È comprensibile, quanto un disagio di questo tipo, possa generare a cascata stati di vera e propria ansia in tutto quel mondo che, in modo diretto o indiretto, satellita attorno alla vita del soggetto:
I genitori di questi piccoli terremoti oltretutto devono affrontare un problema aggiuntivo ovvero, l'isolamento sociale da parte del gruppo dei pari, diretta conseguenza dell'incapacità fisiologica di gestire il figlio in situazioni aggregative.
La cosa che più preoccupa, almeno leggendo alcuni degli ultimi dati provenienti da quei paesi ove il problema viene seguito con più attenzione, Stati Uniti in testa, è che questa forma di disagio sembra essere in costante aumento. Negli USA si registra, un incremento dei casi pari al 30% in un decennio. Da alcune ricerche fatte si è rilevato che, mentre nel 1998 i bambini americani certificati come iperattivi (ADHD), erano poco meno del 7%, nel 2008 la percentuale è salita al 9%.
I ricercatori non hanno o non danno spiegazioni sul motivo di tale crescita esplosiva.
La prima ipotesi, in merito a questo preoccupante aumento, è che i dati potrebbero risentire della maggior capacità, da parte degli enti sanitari preposti, di fare una simile diagnosi a valle di controlli eseguiti attenendosi scrupolosamente alle procedure in vigore, più che da un reale incremento del numero di persone soggette al disturbo oppure, e questo è un mio sospetto, ad una più bassa soglia di tolleranza dell'ambiente sociale che ruota attorno a questi bambini.
La successiva conseguenza di questo dato consiste nel fatto che, considerando questa forma di disagio un problema da risolvere, se non una patologia da curare (l'utilizzo del termine dipende dalla professione dell'esperto interpellato per entrare in aiuto al soggetto), vi è la ricerca di una tipologia adeguata di stimoli di aiuto o di farmaci, la soluzione utilizzata dipende sempre dalla professione dell'esperto interpellato per tentare di risolvere il problema del ragazzo/a.
Ora, giudico la categorizzazione di una persona troppo importante per limitarne la visione ad un giudizio/diagnosi emessa solamente da una equipe di seppur bravi professionisti del settore sanitario.
A mio avviso l'argomento merita una discussione ben più approfondita ed articolata che tenga conto di tanti diversi parametri argomentativi presi da diversi angoli di visione del problema.
Il bambino o ragazzo come tutti gli esseri umani di questo pianeta è un essere sociale che nasce e vive in determinati tempi e luoghi, è immerso in policromatici ambienti aggregativi formati da una miriade di altre persone, ogn'una con una propria particolare storia, personalità e cultura, il tutto in un mondo in continua evoluzione.
La vita di noi tutti e dei bambini in particolare, si è notevolmente trasformata negli ultimi decenni, soprattutto in quei paesi che hanno visto una veloce evoluzione del loro sistema tecnico, industriale ed economico.
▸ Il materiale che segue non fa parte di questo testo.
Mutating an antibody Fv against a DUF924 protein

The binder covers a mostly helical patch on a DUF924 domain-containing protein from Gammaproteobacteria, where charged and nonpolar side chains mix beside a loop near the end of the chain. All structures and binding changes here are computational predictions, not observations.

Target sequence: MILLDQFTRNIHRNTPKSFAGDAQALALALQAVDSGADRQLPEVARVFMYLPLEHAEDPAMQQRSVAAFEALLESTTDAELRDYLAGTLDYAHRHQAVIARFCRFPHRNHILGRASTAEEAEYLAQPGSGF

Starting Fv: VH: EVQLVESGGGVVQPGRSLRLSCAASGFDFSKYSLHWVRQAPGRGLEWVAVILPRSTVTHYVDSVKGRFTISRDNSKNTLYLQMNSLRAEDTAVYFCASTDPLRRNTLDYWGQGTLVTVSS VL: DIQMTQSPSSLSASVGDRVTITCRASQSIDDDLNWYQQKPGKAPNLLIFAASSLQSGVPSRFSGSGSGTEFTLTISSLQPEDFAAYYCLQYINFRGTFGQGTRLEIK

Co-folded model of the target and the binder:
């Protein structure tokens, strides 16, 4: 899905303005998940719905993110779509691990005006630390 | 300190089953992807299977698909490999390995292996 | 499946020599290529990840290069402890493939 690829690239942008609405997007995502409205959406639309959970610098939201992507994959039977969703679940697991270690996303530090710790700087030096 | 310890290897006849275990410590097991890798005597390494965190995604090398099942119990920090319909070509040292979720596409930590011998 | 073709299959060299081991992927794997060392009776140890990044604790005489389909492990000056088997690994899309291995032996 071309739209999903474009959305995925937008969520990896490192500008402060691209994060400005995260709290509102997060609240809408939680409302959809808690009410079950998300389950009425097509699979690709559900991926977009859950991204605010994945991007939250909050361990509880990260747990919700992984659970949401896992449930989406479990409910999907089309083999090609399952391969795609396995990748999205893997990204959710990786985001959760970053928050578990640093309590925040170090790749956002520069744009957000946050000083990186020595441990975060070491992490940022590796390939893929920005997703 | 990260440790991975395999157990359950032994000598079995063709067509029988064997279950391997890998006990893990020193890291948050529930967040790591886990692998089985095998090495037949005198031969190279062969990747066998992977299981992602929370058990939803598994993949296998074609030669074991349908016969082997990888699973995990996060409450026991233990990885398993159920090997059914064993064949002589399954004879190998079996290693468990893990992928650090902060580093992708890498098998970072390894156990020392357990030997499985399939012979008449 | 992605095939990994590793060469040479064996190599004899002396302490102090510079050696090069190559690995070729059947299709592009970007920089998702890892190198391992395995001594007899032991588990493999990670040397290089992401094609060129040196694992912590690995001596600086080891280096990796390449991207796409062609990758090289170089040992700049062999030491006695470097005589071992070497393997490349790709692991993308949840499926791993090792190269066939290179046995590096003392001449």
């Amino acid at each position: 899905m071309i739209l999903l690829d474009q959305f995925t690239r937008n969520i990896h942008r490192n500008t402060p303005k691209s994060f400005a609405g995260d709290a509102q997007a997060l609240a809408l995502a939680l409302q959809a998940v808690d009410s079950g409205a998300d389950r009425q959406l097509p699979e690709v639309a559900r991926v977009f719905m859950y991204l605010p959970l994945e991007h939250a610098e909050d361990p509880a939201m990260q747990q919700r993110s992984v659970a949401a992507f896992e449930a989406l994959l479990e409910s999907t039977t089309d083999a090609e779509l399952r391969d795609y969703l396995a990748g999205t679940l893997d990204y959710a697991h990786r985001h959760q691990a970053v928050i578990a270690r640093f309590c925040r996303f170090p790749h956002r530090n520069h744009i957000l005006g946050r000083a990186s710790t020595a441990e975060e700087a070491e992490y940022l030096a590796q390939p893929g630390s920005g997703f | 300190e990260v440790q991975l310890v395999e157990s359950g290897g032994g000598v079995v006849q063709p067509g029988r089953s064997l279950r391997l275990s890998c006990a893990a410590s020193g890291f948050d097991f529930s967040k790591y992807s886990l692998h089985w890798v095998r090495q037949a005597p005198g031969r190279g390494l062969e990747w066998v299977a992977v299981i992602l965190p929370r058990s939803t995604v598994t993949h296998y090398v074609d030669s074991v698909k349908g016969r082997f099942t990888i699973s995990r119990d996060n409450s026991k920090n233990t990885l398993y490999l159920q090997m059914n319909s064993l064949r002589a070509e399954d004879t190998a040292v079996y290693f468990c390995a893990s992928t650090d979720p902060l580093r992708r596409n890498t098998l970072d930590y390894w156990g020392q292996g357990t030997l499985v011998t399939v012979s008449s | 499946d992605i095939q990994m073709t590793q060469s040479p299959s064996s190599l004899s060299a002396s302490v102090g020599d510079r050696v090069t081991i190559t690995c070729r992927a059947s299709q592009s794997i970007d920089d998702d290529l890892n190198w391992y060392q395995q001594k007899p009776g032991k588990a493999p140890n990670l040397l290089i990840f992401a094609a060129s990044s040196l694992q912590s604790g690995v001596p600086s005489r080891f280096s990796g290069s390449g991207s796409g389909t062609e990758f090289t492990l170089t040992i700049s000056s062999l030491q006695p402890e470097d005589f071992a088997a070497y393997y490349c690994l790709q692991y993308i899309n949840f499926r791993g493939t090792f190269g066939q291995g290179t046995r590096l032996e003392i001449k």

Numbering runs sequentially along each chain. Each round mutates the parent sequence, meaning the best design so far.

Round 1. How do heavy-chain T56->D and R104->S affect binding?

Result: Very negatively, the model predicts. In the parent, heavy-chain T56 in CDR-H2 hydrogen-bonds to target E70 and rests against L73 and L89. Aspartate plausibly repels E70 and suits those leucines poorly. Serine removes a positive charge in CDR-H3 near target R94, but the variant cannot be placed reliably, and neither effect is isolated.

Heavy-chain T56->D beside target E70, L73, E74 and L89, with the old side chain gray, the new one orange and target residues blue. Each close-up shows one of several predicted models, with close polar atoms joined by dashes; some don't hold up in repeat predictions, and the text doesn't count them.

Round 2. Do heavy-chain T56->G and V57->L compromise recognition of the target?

Evoluzione che ha indotto nelle popolazioni un'accelerazione dei ritmi di vita, di assimilazione e metabolizzazione delle nuove scoperte tecnico scientifiche e che, al contempo, ha limitato soprattutto ai più piccoli lo spazio tempo di conoscenza di se e del sé (non fate la lotta che vi fate “male”, non sudare che prendi del “male”, non correre che cadi e ti fai “male”).
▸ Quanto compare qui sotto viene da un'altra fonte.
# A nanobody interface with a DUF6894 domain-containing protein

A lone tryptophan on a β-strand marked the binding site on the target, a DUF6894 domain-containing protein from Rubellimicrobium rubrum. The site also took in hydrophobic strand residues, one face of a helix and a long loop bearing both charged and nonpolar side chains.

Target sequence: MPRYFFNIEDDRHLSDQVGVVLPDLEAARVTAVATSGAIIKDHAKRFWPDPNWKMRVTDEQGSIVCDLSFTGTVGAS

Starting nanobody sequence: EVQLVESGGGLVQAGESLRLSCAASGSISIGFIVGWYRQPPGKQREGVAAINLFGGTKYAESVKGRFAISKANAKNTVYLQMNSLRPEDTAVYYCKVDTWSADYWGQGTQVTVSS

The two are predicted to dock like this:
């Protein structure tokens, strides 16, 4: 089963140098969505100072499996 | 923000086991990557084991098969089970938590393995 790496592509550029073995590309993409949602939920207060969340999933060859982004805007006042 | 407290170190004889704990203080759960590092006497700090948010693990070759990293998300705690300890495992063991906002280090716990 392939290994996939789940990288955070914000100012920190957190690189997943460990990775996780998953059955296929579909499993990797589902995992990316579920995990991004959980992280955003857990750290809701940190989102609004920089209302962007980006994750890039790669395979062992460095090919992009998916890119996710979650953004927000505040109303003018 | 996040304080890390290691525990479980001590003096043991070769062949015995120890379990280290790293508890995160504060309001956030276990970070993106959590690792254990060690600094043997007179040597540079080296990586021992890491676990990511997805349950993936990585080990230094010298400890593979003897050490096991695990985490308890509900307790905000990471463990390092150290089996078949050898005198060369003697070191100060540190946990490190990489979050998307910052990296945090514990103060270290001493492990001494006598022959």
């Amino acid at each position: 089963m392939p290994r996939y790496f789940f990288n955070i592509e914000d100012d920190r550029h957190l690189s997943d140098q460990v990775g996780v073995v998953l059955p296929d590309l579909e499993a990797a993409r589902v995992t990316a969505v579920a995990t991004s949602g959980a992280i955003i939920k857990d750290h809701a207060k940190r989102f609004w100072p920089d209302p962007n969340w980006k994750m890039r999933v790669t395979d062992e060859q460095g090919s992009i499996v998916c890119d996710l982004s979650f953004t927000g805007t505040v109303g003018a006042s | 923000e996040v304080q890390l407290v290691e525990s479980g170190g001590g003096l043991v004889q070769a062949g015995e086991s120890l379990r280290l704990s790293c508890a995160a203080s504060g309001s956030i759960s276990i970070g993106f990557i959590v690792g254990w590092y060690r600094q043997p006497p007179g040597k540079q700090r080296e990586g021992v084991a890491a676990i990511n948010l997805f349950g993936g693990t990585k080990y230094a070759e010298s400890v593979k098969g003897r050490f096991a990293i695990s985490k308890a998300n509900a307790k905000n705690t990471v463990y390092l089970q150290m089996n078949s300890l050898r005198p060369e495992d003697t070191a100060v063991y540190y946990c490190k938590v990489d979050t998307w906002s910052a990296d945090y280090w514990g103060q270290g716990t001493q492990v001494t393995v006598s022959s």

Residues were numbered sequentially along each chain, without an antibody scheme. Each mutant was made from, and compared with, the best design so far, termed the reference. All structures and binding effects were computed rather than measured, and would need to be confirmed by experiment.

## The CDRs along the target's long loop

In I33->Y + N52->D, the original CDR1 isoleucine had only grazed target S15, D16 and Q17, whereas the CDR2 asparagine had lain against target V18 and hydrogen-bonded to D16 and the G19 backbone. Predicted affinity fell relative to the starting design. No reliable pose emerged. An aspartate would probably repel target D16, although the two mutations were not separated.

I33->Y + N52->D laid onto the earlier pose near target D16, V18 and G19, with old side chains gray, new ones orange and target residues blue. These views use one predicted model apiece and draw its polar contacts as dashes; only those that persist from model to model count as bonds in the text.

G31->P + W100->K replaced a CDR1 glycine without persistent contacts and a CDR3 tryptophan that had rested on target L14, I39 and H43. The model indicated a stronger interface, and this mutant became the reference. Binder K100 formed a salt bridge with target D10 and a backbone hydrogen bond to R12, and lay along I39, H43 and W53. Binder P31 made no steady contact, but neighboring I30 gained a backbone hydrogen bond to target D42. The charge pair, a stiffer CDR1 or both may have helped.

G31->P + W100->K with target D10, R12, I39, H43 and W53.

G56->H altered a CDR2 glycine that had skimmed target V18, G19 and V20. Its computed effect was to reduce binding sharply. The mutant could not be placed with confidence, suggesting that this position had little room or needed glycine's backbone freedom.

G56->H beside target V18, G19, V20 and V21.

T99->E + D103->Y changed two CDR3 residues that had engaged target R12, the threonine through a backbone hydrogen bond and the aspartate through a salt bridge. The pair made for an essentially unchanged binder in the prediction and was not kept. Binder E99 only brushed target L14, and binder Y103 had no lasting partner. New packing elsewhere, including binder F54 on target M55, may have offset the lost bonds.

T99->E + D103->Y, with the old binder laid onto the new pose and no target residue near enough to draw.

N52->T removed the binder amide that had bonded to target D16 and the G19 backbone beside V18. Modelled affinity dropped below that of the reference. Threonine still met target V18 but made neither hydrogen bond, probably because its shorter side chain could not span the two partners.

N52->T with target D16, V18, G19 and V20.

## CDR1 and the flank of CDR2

Stiamo parlando degli abitanti dei cosiddetti paesi ricchi e oppulenti, appartenenti alla fascia occidentale di quella sfera chiamata Terra.
Parliamo di persone che vivono e al contempo mal sopportano la freneticità del loro steso sistema di vita.
Di seguito analizzeremo in modo approfondito i singoli soggetti protagonisti di questa particolare disamina:
1) - l'ambiente sociale di riferimento
2) - il bambino, ovvero il carnefice ma al contempo la vittima di questa situazione.
3) - la famiglia primaria, ovvero coloro che subiscono, ma al contempo rinforzano l'atteggiamento comportamentale del bambino.
4) - la famiglia allargata che, quando presente nella vita del bambino, tende ad amplificare o ridurre le componenti ansiogene a causa di imposizione di diverse regole o di diverse interpretazioni delle stesse.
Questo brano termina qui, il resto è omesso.